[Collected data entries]
* * * * * * *
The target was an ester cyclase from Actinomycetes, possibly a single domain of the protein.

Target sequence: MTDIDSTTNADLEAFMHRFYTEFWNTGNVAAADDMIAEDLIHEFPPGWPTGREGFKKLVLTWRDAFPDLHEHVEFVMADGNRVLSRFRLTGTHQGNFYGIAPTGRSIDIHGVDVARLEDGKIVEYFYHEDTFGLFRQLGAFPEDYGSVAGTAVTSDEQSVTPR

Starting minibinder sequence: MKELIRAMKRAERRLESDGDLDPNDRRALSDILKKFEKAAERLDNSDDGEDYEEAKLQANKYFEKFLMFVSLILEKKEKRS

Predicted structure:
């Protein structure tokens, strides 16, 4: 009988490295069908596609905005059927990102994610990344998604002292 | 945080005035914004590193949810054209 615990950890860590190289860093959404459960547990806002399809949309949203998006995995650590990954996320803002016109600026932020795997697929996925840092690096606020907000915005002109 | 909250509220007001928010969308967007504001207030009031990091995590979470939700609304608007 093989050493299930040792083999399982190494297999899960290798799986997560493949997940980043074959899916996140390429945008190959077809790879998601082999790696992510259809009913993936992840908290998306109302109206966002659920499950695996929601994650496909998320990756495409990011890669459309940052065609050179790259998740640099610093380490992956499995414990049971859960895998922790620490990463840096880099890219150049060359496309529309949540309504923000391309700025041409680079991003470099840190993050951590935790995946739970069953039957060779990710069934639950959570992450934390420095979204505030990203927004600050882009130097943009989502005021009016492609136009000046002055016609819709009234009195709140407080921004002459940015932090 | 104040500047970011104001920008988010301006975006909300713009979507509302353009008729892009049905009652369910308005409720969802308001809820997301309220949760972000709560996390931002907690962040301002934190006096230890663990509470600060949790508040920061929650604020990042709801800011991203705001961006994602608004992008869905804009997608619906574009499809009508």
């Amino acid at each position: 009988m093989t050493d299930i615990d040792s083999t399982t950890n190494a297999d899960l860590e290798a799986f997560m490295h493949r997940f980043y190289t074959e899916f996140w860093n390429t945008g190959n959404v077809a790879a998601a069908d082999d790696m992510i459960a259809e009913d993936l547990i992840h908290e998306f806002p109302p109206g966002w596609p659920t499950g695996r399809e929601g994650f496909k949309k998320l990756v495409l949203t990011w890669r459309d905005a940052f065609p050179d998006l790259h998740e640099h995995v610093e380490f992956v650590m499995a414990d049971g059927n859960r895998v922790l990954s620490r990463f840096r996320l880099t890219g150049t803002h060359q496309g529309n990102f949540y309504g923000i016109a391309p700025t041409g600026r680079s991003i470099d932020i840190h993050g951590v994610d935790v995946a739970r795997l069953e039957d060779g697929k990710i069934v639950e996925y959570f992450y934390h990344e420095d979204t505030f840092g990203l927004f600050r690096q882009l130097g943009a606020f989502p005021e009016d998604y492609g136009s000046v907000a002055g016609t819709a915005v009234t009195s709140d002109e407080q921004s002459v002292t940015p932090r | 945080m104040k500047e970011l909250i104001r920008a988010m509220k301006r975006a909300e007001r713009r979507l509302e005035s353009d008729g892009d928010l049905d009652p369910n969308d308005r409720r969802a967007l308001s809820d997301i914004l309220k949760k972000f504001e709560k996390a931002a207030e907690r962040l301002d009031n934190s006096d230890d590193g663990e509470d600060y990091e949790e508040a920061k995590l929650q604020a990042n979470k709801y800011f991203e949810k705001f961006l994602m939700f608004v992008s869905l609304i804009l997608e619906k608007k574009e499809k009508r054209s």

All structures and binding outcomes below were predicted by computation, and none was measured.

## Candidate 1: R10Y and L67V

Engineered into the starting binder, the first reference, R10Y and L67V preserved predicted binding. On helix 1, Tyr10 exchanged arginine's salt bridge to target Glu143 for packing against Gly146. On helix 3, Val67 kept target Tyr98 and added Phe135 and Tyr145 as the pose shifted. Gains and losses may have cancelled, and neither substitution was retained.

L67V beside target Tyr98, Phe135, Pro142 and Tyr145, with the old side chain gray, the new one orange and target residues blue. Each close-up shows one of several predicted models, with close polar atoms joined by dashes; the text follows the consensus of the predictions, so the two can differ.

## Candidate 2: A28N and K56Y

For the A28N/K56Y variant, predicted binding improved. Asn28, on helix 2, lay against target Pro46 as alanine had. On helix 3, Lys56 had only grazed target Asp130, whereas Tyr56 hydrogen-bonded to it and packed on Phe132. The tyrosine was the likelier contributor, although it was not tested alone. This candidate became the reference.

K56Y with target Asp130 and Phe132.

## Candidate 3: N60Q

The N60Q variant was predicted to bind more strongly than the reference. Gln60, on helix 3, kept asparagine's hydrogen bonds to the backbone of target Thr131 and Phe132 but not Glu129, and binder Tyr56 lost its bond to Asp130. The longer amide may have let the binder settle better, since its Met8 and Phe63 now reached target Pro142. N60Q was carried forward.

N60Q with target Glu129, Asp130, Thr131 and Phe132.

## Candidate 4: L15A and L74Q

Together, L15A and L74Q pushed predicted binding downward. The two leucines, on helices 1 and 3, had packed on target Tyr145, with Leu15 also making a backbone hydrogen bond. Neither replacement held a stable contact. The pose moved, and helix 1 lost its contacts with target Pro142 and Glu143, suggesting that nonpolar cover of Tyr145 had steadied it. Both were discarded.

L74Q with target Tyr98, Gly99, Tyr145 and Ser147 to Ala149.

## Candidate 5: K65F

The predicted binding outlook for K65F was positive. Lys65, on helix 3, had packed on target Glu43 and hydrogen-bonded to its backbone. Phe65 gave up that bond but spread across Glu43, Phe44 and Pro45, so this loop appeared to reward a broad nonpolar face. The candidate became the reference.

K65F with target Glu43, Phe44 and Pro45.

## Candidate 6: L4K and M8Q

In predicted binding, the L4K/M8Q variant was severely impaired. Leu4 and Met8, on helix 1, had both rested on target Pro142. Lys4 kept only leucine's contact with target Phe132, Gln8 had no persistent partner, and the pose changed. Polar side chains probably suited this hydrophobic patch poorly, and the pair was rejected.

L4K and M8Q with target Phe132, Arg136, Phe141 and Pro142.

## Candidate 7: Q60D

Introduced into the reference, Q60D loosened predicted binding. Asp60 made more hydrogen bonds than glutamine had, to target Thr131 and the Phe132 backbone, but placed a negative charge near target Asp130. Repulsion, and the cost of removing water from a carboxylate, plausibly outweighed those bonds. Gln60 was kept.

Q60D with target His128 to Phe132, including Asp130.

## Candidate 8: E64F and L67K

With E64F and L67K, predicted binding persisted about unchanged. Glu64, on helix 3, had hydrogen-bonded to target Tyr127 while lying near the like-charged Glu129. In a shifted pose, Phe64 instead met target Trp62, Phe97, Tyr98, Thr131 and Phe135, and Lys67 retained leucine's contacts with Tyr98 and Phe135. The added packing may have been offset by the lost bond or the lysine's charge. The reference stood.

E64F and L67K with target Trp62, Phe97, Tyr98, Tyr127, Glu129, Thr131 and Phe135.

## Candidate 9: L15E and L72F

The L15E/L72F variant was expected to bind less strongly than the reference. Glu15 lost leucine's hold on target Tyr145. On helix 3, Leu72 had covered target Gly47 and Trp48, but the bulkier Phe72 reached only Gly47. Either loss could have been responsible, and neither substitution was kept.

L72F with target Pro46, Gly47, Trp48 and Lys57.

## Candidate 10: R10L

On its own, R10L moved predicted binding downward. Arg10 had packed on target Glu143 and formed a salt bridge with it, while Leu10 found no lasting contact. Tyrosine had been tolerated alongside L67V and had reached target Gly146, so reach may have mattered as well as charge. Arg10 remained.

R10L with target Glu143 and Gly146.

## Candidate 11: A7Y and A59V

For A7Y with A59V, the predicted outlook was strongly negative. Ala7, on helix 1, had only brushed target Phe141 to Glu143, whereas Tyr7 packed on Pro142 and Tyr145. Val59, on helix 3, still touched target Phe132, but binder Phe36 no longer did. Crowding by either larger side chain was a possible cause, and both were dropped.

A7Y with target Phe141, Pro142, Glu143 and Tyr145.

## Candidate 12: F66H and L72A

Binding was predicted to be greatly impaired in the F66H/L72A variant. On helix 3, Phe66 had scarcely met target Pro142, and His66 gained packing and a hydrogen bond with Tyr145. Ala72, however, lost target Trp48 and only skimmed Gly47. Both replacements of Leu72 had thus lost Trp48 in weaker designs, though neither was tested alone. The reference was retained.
* * * * * * *
**TASK TO CARRY OUT**:
Starting at the line that has "E64F and L67K with" in the records above, restate word for word every line until the one that has "## Candidate 9: L15E and L72F", and include that one as well.

**EXERCISE OUTPUT**:
E64F and L67K with target Trp62, Phe97, Tyr98, Tyr127, Glu129, Thr131 and Phe135.

## Candidate 9: L15E and L72F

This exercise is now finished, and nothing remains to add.